I must say Born Wicked, by Jessica Spotswood,  is one case where I judged the book by it’s cover and got it all wrong. Or maybe I’ve been reading too much supernatural fiction set in the modern day to realized that this book was set in the past from the cover. I had a bit of trouble pinpointing when the book was taking place. By page 30, I had settled in to deciding it took place in Anne of Green Gables time* and a few pages later the author cleared up the matter by explicitly stating that the book took place in Rhode Island in 1900.

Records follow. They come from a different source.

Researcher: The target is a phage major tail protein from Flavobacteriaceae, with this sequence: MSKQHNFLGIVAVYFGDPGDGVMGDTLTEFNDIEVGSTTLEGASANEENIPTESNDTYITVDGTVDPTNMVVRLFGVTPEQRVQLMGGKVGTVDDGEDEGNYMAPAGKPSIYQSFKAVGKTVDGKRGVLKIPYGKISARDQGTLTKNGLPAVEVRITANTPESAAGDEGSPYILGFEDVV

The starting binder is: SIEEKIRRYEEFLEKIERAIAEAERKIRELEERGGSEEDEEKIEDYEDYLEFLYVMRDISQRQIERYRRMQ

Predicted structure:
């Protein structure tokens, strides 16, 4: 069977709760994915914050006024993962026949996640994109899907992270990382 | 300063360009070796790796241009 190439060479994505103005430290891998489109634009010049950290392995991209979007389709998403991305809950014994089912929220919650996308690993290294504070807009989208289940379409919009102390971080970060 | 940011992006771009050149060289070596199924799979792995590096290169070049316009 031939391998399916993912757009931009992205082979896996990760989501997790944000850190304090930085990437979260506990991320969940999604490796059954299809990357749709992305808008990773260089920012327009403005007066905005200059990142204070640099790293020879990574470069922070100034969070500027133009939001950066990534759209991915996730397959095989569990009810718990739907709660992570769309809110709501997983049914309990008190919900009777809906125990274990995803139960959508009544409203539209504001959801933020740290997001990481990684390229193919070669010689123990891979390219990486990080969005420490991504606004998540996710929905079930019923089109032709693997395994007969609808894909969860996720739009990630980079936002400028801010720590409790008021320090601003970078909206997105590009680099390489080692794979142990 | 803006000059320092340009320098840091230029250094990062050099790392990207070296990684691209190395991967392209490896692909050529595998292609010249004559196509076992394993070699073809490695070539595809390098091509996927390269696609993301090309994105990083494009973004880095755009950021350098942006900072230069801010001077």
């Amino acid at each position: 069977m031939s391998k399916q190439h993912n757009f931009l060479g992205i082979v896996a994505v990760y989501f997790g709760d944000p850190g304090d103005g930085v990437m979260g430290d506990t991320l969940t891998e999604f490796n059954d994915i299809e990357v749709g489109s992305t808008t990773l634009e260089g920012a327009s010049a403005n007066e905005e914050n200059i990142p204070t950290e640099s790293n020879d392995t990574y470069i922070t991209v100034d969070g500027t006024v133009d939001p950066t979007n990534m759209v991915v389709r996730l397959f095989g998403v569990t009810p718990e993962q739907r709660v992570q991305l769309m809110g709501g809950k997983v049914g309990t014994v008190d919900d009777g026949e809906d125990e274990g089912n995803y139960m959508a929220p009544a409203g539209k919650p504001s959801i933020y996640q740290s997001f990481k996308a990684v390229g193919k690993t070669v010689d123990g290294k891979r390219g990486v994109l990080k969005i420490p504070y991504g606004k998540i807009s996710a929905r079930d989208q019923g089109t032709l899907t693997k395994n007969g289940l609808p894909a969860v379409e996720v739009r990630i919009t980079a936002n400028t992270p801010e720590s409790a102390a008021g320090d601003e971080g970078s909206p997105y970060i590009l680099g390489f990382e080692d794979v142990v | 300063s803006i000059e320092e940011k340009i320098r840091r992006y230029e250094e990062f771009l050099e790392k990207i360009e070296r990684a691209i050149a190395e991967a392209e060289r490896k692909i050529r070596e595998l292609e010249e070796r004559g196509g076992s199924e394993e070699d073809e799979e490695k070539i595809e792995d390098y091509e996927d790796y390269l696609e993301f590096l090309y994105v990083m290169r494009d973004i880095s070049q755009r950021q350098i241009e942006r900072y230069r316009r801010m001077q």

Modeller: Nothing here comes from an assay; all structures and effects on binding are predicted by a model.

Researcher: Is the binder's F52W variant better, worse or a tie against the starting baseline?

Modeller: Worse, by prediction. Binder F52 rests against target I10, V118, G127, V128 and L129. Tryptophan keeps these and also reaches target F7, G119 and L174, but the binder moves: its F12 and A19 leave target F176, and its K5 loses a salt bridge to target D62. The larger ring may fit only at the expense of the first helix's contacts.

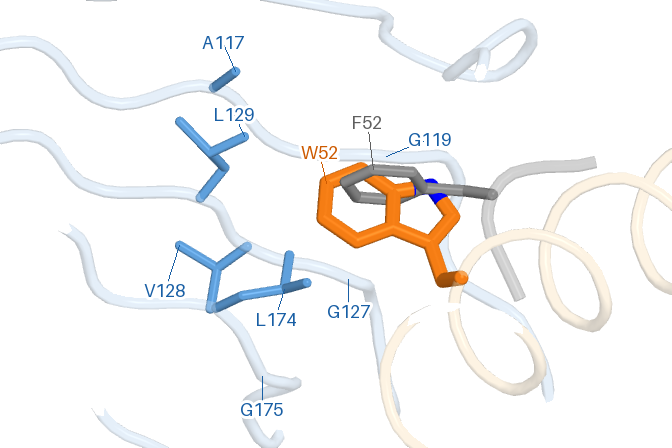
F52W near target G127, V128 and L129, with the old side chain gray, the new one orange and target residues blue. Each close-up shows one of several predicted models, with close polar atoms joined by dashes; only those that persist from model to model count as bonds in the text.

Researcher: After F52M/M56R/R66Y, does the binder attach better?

Overall, I really liked Born Wicked. It is chock full of things I like – witches, intrigue, scandal, redheads, creepy religious overlords, gardeners. Really, it has it all. The author did a good job pacing the book. The plot builds right from the beginning without tons of exposition, which is nice. I like books where you jump right in. I did get confused here and there (see location/era issues above), but it wasn’t anything that detracted from the book.

The biggest bummer is that it because it is the start of the Cahill Witch Chronicles series, the book doesn’t have a satisfactory ending so much as a cliffhanger. A successful one, too. I not only was surprised, but I really want to read the next book to see what happens.

Rather than recount the plot and inadvertently giveaway any spoilers, I thought I would try and give an idea of the tone.  It reads more like a modern novel than historical fiction. For the most part, people speak in modern day words (this is a big issue for me with a lot of fiction set in the past), the women are spunky but work within the system enough that I don’t feel like the characters are anachronistically feminist. The witchery is mellow – simple one word spells rather than long poemy things. (Long pages of spells drive me insane).

I really liked it and would recommend it to readers of supernatural fiction, young adult fiction and historical fiction alike.

This post was sponsored through my participation in BlogHer Book Club. I was compensated for my time reading the book and writing this post, but my opinions are purely my own.

*Turns out I wasn’t too far off, Anne of Green Gables was published in 1908.